Familie/Bildung/Soziales: Hilke Lorenz (ilo)

Er selbst kommt aus einem Elternhaus, „in dem es kein Geld gab“. Der Vater SPD-Mitglied und Bahnbeamter, der Großvater „ein Proletarier“, der Sohn und Enkel ist entgegen anders lautender Vermutung kein Sozialromantiker und auch kein Robin Hood, ein „FDP- und Grünen-Wechselwähler“ – so viel gibt er preis. Außerdem sei er Unternehmer, sagt er, um die Unterstellung, womöglich ein Gutmensch zu sein, im Keim zu ersticken.
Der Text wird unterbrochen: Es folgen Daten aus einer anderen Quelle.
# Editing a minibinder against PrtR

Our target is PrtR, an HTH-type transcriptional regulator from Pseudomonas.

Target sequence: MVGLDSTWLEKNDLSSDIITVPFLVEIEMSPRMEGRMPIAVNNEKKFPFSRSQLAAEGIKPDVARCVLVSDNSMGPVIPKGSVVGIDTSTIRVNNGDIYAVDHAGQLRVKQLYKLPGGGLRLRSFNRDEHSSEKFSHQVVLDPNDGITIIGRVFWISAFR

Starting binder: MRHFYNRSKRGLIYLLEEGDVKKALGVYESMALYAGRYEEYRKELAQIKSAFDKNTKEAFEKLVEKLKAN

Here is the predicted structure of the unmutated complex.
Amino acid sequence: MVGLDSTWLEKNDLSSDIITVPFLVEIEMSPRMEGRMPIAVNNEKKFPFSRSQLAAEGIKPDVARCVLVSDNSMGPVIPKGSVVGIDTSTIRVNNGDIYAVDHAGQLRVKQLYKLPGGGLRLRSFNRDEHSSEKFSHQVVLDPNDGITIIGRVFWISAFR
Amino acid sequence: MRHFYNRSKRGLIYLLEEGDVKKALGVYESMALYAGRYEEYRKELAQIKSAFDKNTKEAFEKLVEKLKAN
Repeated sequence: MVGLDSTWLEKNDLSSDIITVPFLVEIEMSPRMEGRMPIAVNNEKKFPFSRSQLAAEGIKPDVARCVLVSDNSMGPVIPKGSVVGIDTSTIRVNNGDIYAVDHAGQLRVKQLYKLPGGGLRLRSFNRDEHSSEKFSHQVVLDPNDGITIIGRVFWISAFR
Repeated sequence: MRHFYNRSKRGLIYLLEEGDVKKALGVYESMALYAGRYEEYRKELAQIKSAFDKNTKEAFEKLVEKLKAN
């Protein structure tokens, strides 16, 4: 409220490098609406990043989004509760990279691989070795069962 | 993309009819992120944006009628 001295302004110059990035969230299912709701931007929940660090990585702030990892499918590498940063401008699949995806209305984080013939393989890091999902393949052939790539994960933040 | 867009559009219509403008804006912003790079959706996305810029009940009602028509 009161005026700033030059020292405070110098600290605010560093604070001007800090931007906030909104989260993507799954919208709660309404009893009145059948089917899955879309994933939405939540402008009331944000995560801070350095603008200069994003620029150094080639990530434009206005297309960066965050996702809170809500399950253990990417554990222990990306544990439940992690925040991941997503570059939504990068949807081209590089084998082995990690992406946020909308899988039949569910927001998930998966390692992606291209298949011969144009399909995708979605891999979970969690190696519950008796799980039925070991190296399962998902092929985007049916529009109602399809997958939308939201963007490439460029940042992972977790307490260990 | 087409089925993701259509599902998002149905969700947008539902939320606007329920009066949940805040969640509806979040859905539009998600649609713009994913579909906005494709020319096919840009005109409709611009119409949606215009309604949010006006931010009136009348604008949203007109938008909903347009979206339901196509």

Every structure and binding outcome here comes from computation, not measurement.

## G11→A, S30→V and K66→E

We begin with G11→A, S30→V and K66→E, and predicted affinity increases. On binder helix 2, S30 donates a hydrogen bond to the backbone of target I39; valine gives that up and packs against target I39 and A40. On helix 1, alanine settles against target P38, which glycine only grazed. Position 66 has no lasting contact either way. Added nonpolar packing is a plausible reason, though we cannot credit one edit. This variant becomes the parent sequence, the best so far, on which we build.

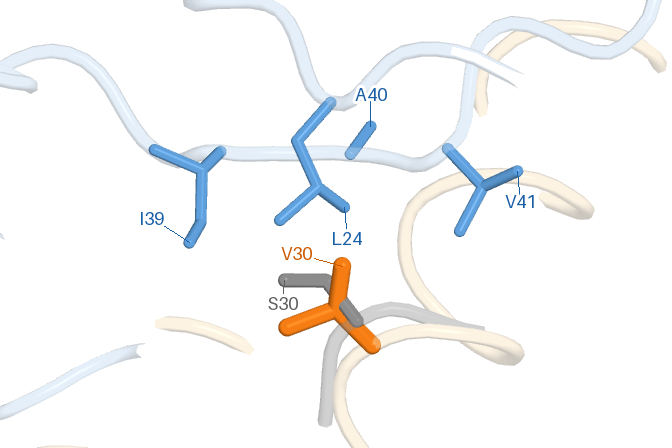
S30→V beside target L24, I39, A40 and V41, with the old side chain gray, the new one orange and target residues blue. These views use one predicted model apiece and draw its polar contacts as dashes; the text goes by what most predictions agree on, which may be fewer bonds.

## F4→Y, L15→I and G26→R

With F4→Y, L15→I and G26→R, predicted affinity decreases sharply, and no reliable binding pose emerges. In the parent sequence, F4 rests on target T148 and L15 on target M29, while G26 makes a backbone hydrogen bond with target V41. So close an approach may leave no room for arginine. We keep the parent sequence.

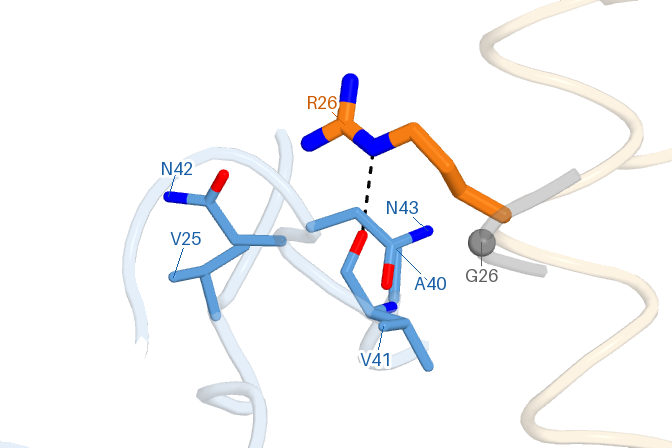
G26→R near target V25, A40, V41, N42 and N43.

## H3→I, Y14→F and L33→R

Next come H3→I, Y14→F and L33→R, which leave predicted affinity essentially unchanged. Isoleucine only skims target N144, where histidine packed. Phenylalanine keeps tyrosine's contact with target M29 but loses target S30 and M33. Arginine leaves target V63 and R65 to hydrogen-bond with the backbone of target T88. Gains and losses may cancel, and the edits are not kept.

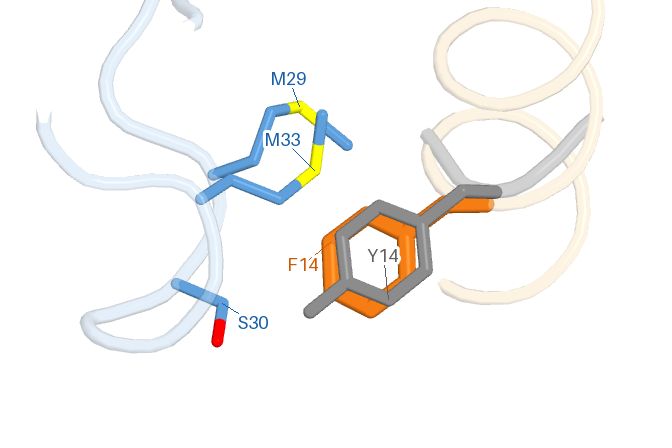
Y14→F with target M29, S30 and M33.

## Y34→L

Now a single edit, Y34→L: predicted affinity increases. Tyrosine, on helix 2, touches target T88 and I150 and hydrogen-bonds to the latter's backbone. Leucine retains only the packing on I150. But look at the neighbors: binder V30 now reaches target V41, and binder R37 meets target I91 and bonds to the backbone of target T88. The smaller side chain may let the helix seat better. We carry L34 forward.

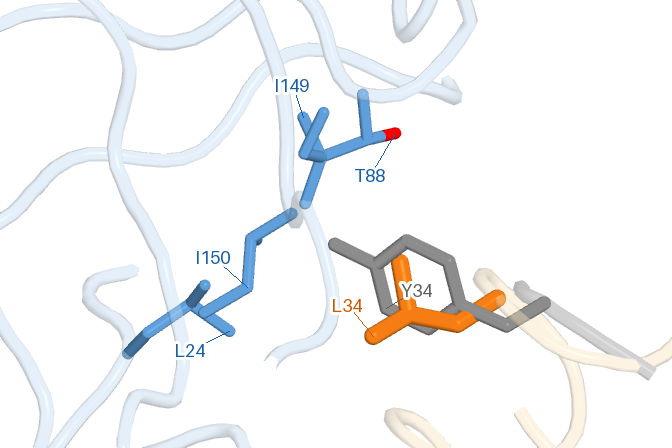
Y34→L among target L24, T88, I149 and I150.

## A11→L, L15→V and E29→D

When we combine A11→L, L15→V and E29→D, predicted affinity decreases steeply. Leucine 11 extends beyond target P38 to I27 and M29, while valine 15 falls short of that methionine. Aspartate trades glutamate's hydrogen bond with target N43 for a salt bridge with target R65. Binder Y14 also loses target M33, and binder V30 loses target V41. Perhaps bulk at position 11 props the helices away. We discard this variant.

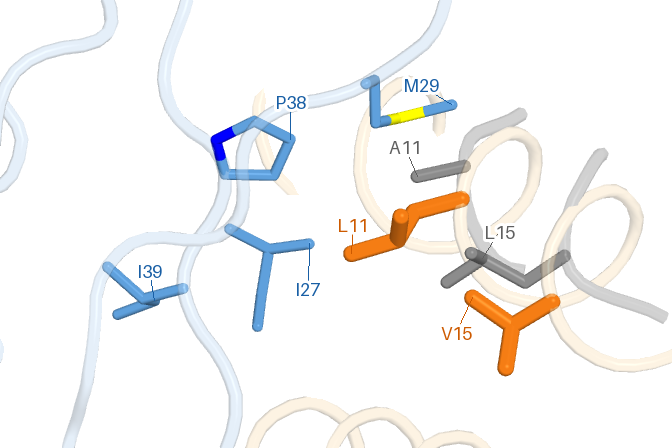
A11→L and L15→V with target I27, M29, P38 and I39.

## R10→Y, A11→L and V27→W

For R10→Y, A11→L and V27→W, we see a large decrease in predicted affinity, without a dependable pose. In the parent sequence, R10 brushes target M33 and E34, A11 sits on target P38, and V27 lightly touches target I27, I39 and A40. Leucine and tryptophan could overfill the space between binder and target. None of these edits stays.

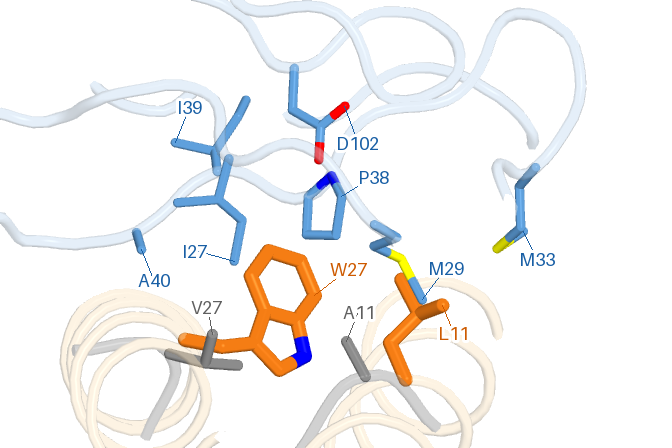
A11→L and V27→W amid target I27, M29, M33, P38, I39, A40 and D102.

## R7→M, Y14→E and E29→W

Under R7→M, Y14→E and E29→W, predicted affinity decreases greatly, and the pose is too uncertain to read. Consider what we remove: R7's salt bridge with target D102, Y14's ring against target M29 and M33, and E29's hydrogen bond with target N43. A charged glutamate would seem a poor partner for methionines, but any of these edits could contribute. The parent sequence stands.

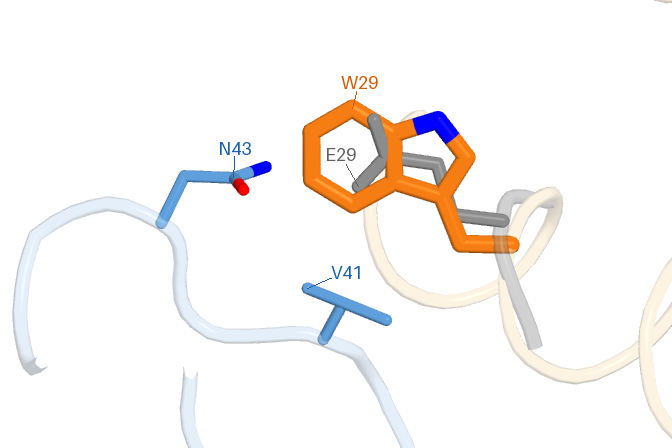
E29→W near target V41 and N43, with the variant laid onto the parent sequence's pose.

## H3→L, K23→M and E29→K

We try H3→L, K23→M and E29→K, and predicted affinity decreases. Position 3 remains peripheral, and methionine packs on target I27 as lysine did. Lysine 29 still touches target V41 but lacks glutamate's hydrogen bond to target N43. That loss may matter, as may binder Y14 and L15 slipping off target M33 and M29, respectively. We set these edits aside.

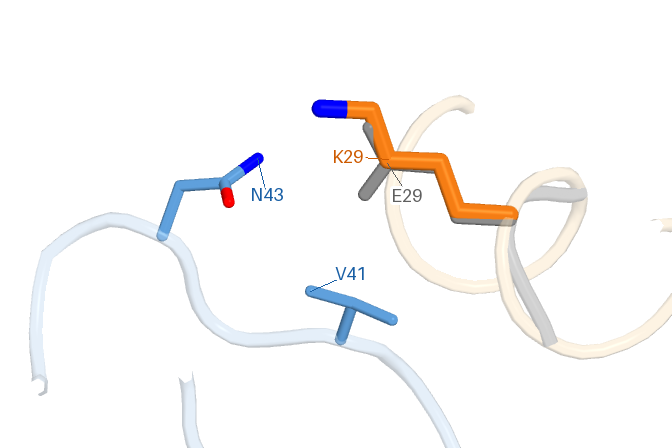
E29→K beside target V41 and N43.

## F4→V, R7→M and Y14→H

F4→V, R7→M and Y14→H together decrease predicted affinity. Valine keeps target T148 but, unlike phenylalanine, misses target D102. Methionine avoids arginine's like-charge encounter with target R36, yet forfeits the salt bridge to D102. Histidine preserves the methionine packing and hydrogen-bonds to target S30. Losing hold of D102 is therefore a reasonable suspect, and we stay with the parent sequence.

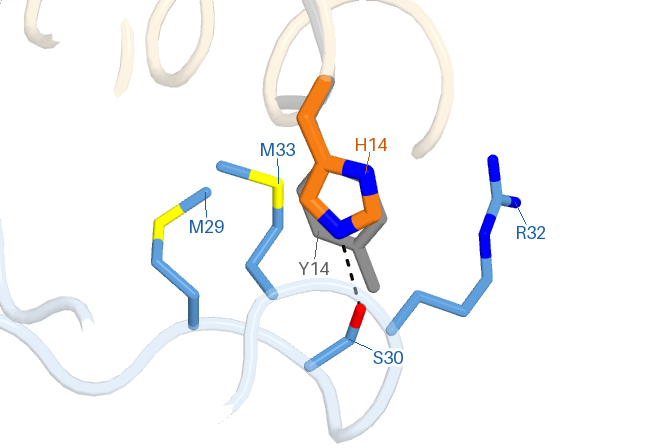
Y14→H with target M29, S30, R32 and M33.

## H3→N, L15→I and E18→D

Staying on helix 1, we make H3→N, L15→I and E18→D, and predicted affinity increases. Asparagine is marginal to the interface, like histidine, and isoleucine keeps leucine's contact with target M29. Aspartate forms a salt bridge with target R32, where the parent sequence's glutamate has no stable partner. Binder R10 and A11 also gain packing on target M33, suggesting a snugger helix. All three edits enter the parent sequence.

Aber immerhin so viel gibt er zu: „Mein Herz schlägt zu 51 Prozent gegen die Anbieter von Finanzdienstleistungen.“ Angebote, die Seiten zu wechseln, hat er bisher immer abgelehnt.

 

„Ich wäre ohne meinen Schwiegervater nicht der, der ich heute bin“, sagt er. Der Metzger und Gastwirt war ein Macher. Sein Schwiegersohn ist es auch. Den Umgang mit Menschen hat er in der Wirtschaft des Schwiegervaters in Ebersbach an der Fils, seinem Geburtsort, gelernt. Vom Morgenalkoholiker bis zum Bürgermeister sind dort die unterschiedlichsten Menschen ein- und ausgegangen – Andreas Tilp immer mittendrin. Das war eine Schule des Lebens. Dort hat er gelernt, wie man mit den Leuten spricht. „In komplizierten Fällen des Kapitalmarktrechts müssen Sie investigativ unterwegs sein und gute Kontakte haben“, sagt er. Whistleblower sind in seinen Augen keine Verräter, sondern Menschen, „die dem Recht zur Geltung verhelfen“. Sich selbst bezeichnet er als „Organ der Rechtspflege“. Manche lachen über diese Selbstverortung. Tilp hat es gerne einfach und deutlich.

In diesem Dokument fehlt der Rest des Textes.